● **Problem to work on**:
Look below for the line that has "In the first"; output exactly from it through the line that has "F41V and L39I", and leave the pictures out.
══ Data records
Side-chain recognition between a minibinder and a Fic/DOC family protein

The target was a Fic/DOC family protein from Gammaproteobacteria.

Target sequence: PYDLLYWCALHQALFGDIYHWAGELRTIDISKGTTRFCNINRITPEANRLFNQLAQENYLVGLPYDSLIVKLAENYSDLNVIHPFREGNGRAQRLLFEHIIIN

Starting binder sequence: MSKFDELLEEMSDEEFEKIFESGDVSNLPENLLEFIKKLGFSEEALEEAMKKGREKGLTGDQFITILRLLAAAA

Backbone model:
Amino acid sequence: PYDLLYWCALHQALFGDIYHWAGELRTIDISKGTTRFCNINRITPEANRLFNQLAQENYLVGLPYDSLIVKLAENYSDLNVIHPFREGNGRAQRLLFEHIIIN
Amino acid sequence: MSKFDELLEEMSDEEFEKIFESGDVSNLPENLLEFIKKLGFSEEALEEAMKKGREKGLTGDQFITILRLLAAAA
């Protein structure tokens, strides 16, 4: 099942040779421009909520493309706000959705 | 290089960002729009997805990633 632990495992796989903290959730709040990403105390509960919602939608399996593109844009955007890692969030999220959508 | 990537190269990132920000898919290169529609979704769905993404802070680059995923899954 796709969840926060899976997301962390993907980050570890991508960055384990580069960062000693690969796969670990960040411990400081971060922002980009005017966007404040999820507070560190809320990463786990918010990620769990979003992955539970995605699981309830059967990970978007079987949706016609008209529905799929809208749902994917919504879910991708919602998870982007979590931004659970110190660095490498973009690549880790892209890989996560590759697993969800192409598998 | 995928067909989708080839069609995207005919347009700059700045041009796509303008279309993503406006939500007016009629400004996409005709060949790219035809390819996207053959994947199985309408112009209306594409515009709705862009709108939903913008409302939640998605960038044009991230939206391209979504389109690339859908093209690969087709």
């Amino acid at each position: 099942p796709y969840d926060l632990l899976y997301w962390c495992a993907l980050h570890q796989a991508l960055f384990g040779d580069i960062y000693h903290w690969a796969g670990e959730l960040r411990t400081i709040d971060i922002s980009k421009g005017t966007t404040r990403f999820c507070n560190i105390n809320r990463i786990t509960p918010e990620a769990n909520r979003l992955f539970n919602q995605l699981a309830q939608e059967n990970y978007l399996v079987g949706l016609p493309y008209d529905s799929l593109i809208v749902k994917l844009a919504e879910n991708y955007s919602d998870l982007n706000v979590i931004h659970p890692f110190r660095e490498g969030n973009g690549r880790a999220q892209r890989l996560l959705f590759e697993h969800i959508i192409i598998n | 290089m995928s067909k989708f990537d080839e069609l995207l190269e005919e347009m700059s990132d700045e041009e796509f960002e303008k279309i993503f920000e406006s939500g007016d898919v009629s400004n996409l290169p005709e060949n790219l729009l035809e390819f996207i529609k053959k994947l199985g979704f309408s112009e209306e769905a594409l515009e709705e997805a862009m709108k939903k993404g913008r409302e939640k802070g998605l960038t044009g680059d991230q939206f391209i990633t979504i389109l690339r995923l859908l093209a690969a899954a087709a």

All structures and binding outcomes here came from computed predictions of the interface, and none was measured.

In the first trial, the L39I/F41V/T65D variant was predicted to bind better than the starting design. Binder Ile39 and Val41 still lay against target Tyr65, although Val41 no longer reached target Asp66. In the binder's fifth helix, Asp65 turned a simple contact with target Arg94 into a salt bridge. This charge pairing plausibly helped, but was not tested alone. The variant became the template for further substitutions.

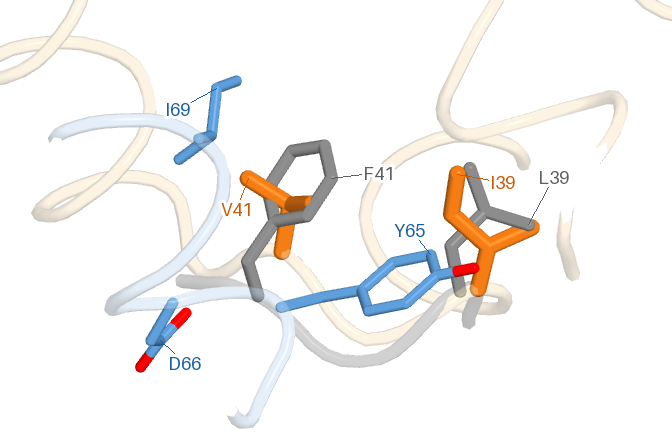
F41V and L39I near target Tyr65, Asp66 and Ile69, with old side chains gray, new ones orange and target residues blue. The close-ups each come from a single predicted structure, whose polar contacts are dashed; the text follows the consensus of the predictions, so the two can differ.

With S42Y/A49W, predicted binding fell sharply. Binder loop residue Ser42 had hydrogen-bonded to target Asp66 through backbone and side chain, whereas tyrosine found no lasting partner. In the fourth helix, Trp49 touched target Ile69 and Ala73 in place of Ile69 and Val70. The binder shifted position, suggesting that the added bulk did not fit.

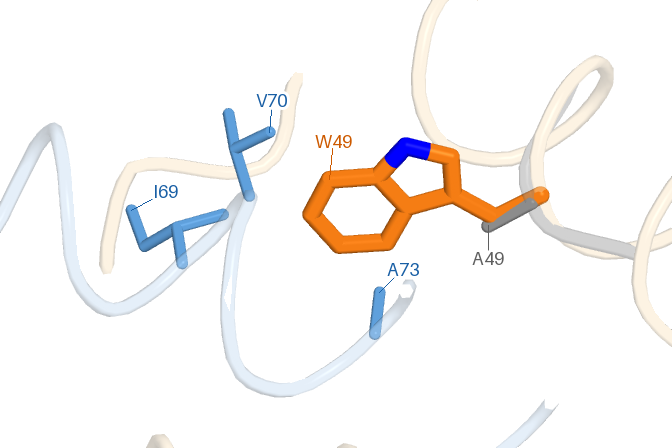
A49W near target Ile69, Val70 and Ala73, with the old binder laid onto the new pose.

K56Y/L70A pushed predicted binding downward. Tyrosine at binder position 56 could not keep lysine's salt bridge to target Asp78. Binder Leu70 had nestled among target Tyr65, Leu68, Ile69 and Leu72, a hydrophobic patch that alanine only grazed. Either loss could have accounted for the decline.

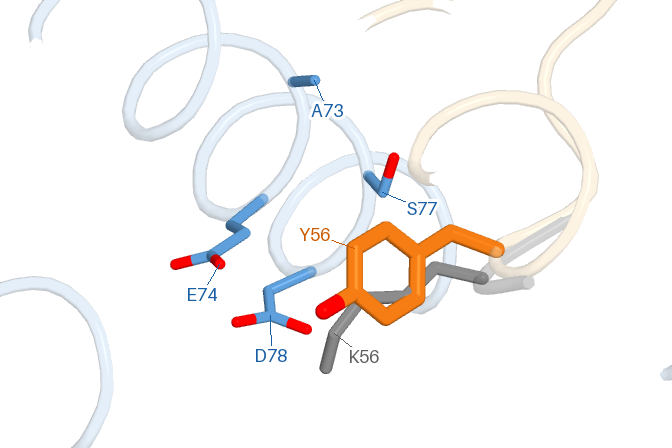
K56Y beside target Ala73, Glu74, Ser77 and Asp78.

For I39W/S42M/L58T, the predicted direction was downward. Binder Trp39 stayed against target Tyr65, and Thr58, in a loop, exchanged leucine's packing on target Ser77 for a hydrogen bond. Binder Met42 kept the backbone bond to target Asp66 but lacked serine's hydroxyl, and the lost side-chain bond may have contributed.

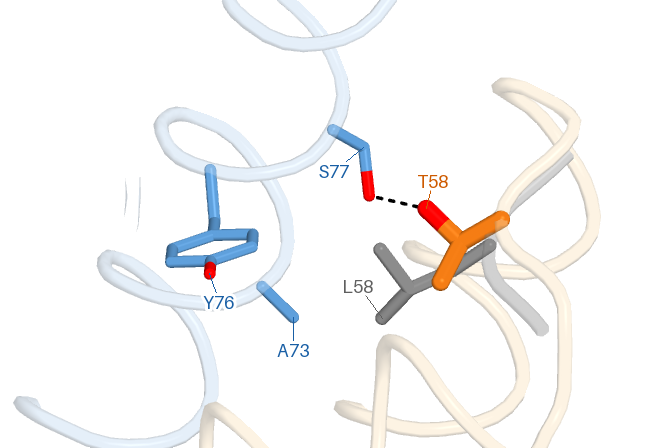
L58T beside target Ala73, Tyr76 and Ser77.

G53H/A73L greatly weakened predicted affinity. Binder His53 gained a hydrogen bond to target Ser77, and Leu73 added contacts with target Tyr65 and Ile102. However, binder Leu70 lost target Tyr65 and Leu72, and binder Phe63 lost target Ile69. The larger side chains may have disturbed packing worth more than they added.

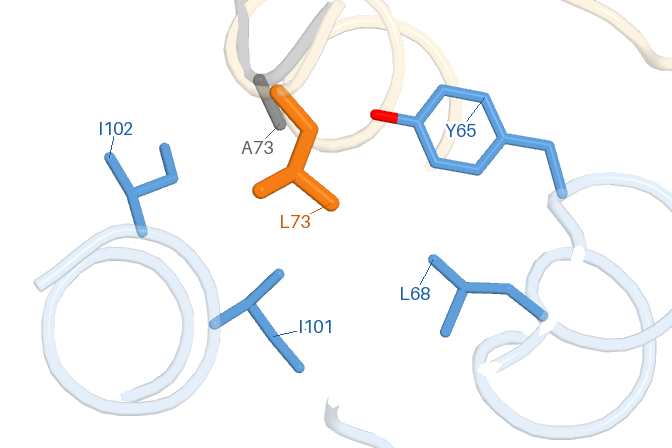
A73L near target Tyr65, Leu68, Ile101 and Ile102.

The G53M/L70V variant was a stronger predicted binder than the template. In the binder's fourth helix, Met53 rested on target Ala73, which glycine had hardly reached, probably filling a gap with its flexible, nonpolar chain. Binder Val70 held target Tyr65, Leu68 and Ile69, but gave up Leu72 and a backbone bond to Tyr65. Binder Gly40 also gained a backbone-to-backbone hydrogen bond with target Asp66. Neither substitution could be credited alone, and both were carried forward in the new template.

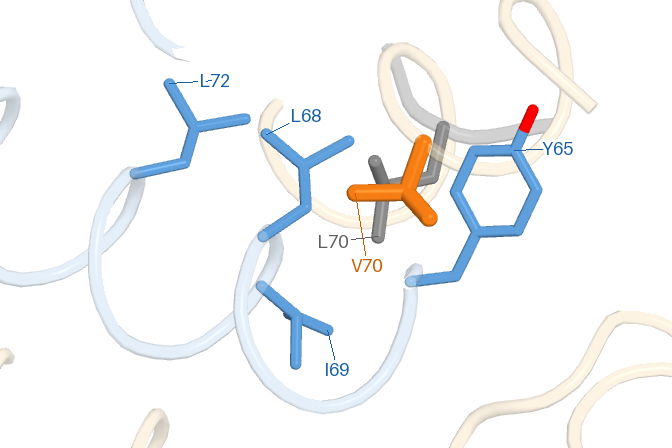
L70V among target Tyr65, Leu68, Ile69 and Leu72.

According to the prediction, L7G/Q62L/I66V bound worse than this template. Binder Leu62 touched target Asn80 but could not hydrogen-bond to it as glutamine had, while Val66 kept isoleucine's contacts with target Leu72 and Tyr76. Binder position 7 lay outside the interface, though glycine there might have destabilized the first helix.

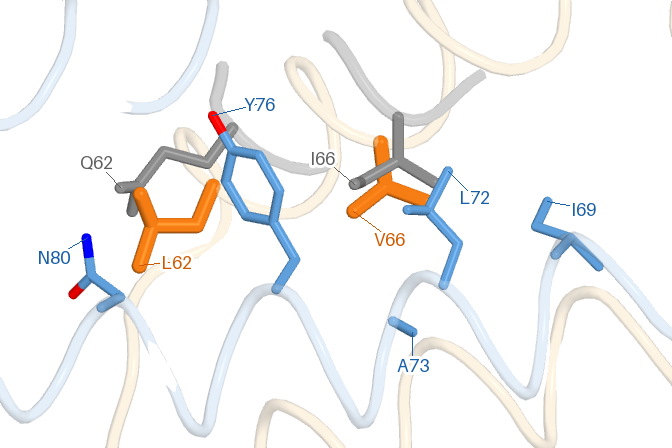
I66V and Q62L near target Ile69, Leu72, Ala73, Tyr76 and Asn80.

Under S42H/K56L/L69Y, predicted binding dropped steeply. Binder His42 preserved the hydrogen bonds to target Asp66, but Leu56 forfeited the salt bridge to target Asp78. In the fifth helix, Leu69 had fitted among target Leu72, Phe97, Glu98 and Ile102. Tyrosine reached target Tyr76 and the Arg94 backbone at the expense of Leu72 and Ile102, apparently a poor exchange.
════
● **Output**:
In the first trial, the L39I/F41V/T65D variant was predicted to bind better than the starting design. Binder Ile39 and Val41 still lay against target Tyr65, although Val41 no longer reached target Asp66. In the binder's fifth helix, Asp65 turned a simple contact with target Arg94 into a salt bridge. This charge pairing plausibly helped, but was not tested alone. The variant became the template for further substitutions.

F41V and L39I near target Tyr65, Asp66 and Ile69, with old side chains gray, new ones orange and target residues blue. The close-ups each come from a single predicted structure, whose polar contacts are dashed; the text follows the consensus of the predictions, so the two can differ.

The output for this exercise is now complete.